▶ **TASK STATEMENT**
Look at every line of the material below and tally those containing "bonds". Reply with the total alone.

(RECORDS PROVIDED Opens)

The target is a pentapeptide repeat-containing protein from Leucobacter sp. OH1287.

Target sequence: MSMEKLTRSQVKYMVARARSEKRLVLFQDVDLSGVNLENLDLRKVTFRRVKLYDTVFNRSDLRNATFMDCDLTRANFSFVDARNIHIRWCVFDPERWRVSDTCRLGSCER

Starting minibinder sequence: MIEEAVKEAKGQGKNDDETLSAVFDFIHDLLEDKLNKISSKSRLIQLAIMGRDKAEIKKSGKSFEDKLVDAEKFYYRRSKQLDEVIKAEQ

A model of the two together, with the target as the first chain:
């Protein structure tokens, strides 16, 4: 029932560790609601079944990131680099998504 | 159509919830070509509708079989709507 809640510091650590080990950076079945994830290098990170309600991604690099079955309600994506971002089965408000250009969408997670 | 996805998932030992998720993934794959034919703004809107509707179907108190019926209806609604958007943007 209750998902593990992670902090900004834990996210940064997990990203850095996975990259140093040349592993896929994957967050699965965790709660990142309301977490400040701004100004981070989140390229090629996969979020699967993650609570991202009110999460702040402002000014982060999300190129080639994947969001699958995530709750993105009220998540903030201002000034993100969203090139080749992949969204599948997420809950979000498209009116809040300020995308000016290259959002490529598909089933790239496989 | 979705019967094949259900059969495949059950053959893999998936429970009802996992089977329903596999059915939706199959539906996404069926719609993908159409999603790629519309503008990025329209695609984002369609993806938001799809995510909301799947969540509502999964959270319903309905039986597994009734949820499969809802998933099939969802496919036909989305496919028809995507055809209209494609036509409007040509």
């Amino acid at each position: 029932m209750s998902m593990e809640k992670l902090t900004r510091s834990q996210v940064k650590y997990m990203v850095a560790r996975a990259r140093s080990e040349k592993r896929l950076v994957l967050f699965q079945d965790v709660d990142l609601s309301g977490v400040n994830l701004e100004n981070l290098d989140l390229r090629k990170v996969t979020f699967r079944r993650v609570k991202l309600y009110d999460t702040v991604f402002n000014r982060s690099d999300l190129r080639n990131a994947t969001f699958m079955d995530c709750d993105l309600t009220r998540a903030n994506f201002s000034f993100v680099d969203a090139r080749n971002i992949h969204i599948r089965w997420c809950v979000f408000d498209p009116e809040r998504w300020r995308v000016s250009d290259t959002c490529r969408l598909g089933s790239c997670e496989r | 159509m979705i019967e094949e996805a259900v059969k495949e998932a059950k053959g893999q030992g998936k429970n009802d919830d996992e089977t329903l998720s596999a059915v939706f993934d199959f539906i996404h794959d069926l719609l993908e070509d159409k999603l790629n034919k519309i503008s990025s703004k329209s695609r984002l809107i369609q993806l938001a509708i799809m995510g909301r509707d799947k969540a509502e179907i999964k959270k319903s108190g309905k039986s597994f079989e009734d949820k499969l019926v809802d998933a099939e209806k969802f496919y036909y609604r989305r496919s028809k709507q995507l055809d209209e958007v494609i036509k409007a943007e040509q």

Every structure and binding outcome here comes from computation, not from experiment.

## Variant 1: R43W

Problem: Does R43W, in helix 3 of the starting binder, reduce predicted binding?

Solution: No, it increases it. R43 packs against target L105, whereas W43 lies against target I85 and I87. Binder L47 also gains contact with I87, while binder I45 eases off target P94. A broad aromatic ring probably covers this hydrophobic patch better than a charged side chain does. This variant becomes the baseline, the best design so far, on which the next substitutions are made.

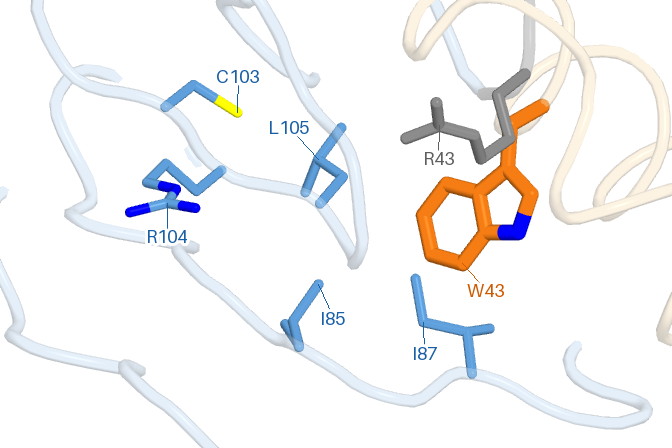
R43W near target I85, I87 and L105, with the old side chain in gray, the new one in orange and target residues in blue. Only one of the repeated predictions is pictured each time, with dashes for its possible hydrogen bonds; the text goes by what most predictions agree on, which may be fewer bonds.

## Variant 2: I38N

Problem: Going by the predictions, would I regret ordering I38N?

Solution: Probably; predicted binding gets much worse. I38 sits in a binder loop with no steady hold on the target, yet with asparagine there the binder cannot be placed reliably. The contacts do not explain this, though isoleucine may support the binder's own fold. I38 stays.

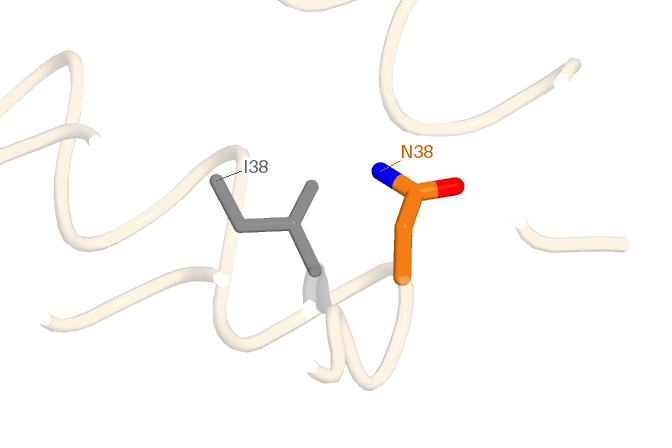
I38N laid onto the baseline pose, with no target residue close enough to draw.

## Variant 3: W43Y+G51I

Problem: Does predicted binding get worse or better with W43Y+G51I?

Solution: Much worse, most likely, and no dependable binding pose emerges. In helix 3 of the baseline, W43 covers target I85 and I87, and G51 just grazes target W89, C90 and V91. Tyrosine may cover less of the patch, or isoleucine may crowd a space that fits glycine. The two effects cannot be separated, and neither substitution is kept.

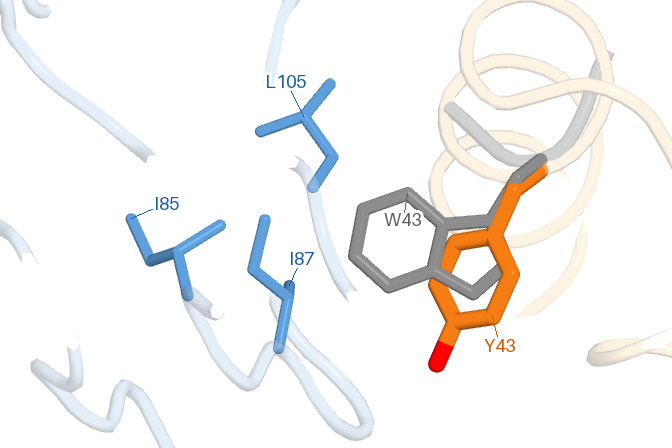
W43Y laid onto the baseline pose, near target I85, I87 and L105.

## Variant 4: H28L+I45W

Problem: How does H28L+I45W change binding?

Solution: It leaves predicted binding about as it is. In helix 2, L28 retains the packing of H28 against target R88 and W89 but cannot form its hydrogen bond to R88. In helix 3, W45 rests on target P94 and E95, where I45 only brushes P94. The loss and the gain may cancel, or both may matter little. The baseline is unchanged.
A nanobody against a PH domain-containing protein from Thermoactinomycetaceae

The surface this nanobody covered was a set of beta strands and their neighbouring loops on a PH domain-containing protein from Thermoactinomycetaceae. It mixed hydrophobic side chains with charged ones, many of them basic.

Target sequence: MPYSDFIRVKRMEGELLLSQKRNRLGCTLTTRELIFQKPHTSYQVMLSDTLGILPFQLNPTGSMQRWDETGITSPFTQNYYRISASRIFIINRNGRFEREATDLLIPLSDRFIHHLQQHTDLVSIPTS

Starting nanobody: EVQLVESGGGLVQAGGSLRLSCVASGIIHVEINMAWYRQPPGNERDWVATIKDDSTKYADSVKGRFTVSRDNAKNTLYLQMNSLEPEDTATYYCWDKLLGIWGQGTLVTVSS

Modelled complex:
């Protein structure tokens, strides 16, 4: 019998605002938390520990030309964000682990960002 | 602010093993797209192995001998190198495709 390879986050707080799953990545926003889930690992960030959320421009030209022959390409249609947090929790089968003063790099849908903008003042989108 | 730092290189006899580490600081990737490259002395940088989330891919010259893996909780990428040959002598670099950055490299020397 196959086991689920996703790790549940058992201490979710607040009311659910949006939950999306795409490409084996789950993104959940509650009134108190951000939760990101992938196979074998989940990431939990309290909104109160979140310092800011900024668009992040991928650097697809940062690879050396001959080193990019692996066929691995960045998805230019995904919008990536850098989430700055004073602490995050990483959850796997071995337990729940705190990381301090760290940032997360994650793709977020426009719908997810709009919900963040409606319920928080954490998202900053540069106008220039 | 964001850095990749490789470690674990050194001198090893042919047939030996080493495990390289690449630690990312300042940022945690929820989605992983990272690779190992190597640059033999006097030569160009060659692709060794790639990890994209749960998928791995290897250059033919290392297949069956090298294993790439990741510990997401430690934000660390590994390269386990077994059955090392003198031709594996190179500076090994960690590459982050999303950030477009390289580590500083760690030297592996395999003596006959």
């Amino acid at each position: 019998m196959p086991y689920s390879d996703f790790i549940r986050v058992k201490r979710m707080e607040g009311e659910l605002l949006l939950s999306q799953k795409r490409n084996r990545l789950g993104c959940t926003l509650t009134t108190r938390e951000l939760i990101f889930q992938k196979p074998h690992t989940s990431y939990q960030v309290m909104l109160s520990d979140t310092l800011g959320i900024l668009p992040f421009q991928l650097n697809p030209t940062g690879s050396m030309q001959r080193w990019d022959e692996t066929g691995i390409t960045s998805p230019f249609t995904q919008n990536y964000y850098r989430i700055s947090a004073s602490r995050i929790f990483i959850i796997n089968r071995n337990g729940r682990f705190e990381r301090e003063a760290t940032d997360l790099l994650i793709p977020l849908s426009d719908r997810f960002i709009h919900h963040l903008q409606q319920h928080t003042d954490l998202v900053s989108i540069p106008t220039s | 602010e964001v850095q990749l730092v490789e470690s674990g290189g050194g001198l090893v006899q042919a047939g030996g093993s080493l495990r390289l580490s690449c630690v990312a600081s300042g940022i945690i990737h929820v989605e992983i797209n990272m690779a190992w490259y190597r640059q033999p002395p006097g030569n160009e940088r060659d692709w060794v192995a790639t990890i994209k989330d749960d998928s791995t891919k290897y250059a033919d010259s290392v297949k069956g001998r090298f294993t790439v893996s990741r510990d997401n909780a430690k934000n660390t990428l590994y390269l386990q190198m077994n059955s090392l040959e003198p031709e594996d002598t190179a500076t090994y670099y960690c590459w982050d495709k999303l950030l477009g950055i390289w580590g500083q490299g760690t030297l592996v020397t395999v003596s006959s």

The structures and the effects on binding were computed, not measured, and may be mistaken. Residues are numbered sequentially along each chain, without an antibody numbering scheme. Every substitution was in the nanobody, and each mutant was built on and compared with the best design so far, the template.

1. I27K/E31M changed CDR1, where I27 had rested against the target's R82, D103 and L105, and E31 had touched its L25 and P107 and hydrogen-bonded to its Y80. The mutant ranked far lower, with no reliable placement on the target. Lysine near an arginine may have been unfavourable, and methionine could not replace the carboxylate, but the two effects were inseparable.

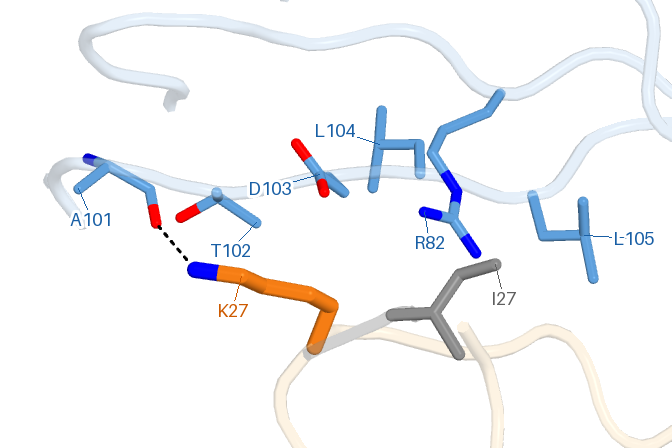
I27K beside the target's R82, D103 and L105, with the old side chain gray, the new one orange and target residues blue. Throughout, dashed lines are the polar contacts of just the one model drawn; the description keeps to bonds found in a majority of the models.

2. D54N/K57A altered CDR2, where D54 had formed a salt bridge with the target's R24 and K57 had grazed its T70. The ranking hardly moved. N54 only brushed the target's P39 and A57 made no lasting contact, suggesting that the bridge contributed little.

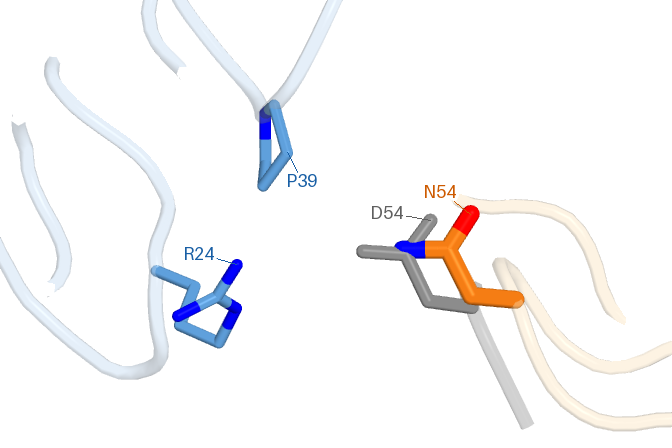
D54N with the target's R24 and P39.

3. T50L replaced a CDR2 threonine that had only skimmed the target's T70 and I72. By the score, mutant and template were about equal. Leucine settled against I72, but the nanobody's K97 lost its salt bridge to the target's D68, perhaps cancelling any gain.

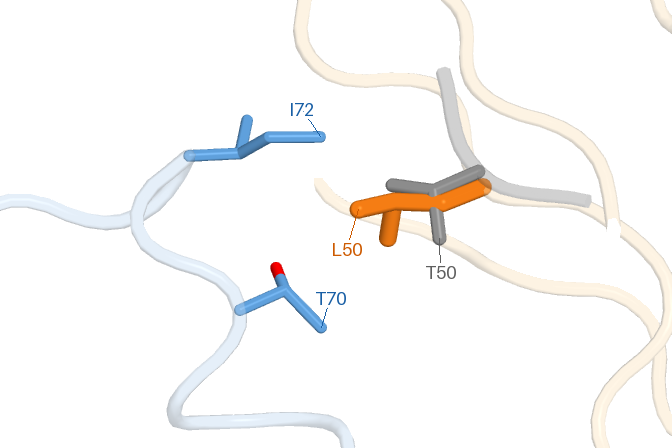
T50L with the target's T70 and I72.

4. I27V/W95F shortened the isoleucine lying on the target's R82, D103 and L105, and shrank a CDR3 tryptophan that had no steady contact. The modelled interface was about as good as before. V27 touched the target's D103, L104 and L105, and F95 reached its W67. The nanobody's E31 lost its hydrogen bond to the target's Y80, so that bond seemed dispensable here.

(RECORDS PROVIDED Closes)

▶ **RESULT OF THIS EXERCISE**
2